## Work order
Filter these entries down to lines holding "What".

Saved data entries

---

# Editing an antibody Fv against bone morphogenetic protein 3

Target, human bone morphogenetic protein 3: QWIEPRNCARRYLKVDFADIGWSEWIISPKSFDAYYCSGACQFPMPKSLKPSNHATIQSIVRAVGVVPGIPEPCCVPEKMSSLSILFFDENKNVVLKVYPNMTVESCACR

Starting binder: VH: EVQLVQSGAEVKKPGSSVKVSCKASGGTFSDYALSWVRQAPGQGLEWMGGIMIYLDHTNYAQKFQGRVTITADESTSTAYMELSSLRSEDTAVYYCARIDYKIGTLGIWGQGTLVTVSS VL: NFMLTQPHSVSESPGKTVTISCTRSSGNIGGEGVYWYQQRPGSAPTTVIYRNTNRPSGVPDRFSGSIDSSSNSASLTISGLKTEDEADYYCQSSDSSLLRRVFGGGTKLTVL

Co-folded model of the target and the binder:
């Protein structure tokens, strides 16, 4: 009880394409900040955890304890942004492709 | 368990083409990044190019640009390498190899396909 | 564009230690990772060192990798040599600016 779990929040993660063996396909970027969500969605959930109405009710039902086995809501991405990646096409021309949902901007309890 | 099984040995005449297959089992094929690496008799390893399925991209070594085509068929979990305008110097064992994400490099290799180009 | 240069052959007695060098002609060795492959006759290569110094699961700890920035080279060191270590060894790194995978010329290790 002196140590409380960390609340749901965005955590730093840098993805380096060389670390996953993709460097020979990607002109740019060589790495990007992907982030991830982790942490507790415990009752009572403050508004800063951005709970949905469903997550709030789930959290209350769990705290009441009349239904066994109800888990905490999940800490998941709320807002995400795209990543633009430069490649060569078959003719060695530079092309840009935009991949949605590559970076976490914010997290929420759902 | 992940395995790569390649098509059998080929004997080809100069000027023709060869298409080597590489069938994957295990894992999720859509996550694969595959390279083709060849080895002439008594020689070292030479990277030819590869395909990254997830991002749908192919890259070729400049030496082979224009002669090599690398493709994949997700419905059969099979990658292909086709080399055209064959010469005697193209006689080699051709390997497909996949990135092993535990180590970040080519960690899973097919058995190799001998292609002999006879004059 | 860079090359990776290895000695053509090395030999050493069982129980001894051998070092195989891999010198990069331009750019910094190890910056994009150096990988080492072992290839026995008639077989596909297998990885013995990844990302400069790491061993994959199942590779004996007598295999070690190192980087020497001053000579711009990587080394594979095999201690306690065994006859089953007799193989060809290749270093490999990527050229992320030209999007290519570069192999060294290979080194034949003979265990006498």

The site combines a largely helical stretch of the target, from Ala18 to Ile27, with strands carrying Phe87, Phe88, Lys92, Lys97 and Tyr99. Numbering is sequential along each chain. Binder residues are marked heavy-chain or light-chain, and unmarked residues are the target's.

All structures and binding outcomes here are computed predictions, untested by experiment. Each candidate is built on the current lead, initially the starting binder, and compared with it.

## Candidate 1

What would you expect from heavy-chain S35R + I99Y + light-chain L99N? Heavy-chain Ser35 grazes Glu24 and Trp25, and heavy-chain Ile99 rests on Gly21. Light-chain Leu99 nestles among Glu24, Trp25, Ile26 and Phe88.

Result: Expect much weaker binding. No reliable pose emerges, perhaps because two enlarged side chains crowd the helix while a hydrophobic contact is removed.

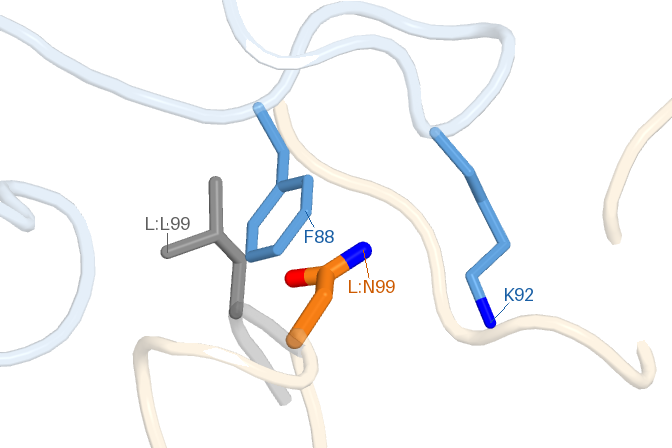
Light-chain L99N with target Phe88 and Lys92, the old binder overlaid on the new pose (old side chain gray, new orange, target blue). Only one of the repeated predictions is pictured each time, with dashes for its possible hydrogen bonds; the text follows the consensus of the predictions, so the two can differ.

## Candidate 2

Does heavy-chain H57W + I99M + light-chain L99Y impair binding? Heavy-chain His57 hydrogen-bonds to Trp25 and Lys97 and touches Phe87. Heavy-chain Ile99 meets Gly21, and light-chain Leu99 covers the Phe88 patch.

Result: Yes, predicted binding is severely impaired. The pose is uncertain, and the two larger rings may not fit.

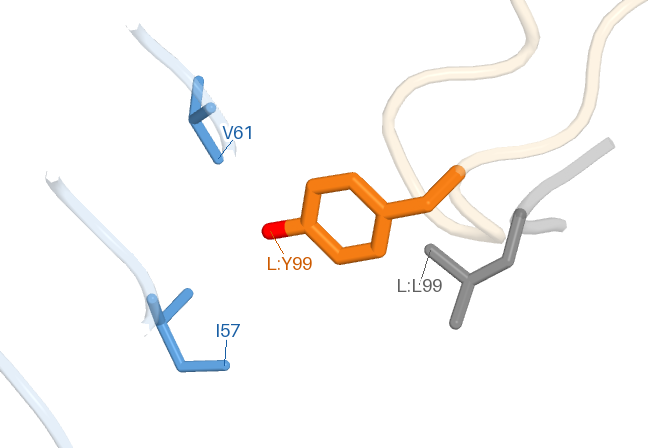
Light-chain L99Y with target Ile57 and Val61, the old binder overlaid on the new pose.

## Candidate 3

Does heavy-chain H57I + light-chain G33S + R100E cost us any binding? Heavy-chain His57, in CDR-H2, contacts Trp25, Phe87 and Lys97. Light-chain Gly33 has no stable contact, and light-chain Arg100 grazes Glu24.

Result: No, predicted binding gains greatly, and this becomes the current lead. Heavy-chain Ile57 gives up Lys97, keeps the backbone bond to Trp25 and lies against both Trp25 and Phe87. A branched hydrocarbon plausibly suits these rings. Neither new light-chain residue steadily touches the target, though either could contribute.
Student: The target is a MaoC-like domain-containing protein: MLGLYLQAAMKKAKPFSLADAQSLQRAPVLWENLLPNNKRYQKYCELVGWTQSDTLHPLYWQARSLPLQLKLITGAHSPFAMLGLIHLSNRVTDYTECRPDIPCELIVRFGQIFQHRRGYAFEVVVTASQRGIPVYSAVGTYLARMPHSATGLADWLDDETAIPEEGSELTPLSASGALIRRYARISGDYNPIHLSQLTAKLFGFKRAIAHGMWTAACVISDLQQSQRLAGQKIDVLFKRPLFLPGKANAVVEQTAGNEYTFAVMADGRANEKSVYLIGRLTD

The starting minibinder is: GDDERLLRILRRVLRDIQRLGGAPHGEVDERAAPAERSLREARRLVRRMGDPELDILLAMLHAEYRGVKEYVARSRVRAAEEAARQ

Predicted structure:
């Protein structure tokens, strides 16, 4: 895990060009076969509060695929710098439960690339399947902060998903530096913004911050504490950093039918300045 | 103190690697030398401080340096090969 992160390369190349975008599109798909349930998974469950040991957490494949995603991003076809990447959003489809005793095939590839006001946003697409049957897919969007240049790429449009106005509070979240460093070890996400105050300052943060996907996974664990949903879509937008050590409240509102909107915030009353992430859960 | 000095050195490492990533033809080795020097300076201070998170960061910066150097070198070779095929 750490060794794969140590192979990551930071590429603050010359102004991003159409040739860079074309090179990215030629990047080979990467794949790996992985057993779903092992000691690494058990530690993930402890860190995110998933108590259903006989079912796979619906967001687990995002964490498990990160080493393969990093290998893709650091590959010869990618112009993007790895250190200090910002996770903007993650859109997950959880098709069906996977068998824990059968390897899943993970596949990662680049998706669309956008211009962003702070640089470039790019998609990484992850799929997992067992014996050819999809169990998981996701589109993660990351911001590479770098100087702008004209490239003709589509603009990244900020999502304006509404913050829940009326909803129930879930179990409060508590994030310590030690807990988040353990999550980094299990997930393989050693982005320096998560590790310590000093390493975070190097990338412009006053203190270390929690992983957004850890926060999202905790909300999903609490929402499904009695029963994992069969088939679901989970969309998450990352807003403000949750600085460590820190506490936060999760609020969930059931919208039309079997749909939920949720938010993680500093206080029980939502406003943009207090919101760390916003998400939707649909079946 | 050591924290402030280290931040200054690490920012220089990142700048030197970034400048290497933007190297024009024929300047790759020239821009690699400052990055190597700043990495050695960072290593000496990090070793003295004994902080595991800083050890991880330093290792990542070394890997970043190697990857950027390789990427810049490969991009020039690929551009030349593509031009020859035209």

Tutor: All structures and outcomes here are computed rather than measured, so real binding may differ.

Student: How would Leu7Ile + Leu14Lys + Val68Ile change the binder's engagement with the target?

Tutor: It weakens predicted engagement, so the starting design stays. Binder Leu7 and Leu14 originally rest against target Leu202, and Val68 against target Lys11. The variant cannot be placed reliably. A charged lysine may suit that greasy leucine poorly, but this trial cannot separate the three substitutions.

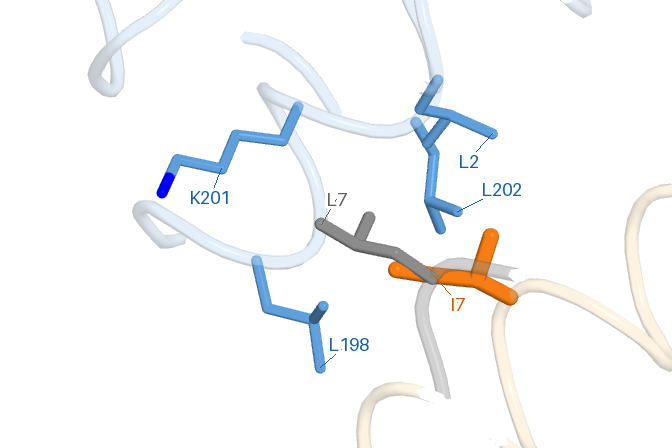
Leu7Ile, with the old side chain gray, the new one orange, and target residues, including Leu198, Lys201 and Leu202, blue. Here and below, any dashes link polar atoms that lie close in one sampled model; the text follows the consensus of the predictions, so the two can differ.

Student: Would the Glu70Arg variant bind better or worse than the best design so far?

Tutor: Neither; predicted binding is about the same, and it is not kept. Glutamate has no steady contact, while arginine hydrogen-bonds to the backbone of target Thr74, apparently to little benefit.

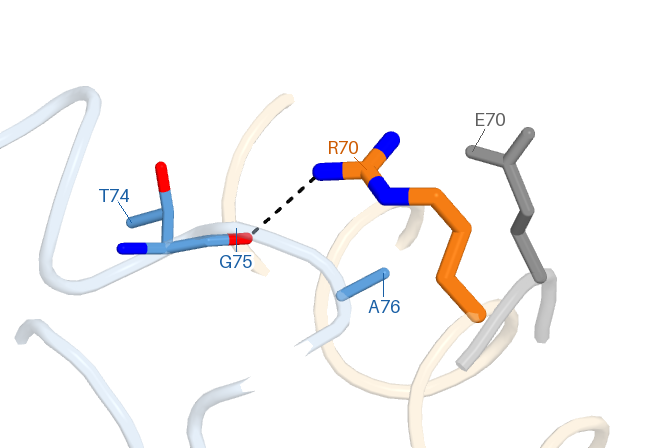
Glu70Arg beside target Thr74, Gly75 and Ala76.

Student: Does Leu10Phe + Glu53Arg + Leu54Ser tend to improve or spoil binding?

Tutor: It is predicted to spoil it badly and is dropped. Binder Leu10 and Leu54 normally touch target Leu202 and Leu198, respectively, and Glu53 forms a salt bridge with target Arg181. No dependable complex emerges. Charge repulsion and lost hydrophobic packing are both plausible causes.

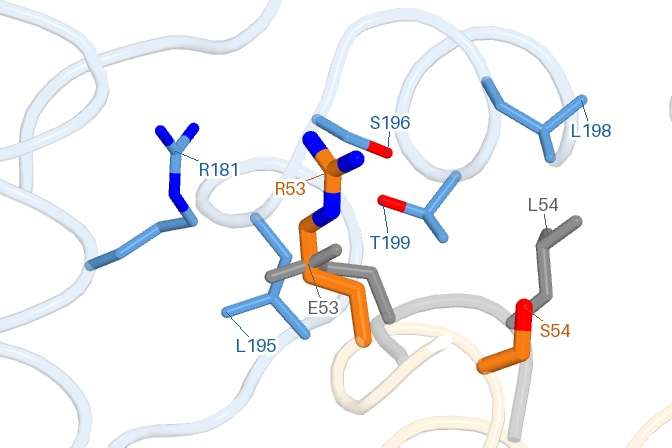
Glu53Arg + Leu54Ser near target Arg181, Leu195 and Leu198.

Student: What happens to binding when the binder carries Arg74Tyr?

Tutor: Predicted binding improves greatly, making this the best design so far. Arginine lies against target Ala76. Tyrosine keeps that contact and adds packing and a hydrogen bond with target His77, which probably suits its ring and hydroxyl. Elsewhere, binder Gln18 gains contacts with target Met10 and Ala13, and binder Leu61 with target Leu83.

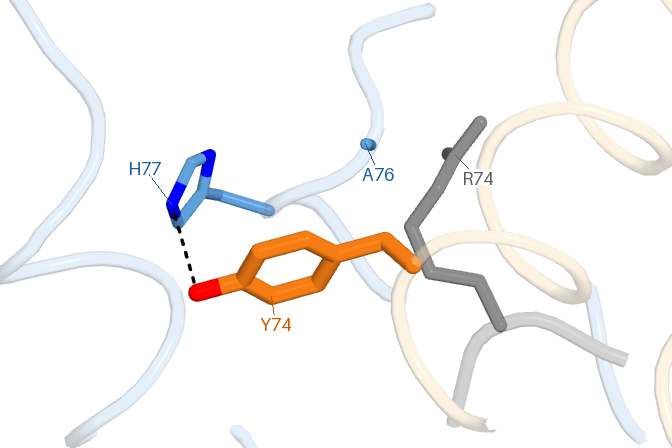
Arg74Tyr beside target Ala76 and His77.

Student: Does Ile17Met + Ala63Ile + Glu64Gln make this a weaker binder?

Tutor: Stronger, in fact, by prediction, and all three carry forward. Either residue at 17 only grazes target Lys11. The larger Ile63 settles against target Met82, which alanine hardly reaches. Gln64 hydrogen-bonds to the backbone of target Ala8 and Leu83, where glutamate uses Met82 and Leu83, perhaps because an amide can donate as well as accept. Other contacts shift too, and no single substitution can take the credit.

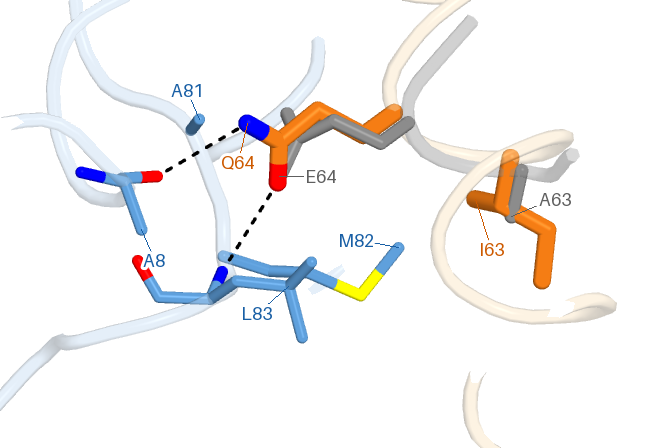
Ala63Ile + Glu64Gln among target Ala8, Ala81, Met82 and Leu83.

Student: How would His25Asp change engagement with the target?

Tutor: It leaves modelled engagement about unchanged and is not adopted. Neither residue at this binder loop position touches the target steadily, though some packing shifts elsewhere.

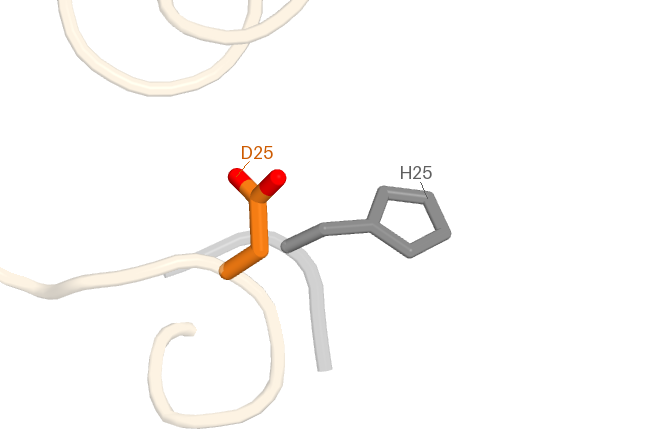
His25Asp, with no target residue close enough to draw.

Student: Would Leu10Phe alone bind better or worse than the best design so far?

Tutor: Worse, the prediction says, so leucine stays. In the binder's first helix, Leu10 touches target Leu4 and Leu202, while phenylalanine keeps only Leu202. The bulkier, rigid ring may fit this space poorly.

---

## Response area
What would you expect from heavy-chain S35R + I99Y + light-chain L99N? Heavy-chain Ser35 grazes Glu24 and Trp25, and heavy-chain Ile99 rests on Gly21. Light-chain Leu99 nestles among Glu24, Trp25, Ile26 and Phe88.
Student: What happens to binding when the binder carries Arg74Tyr?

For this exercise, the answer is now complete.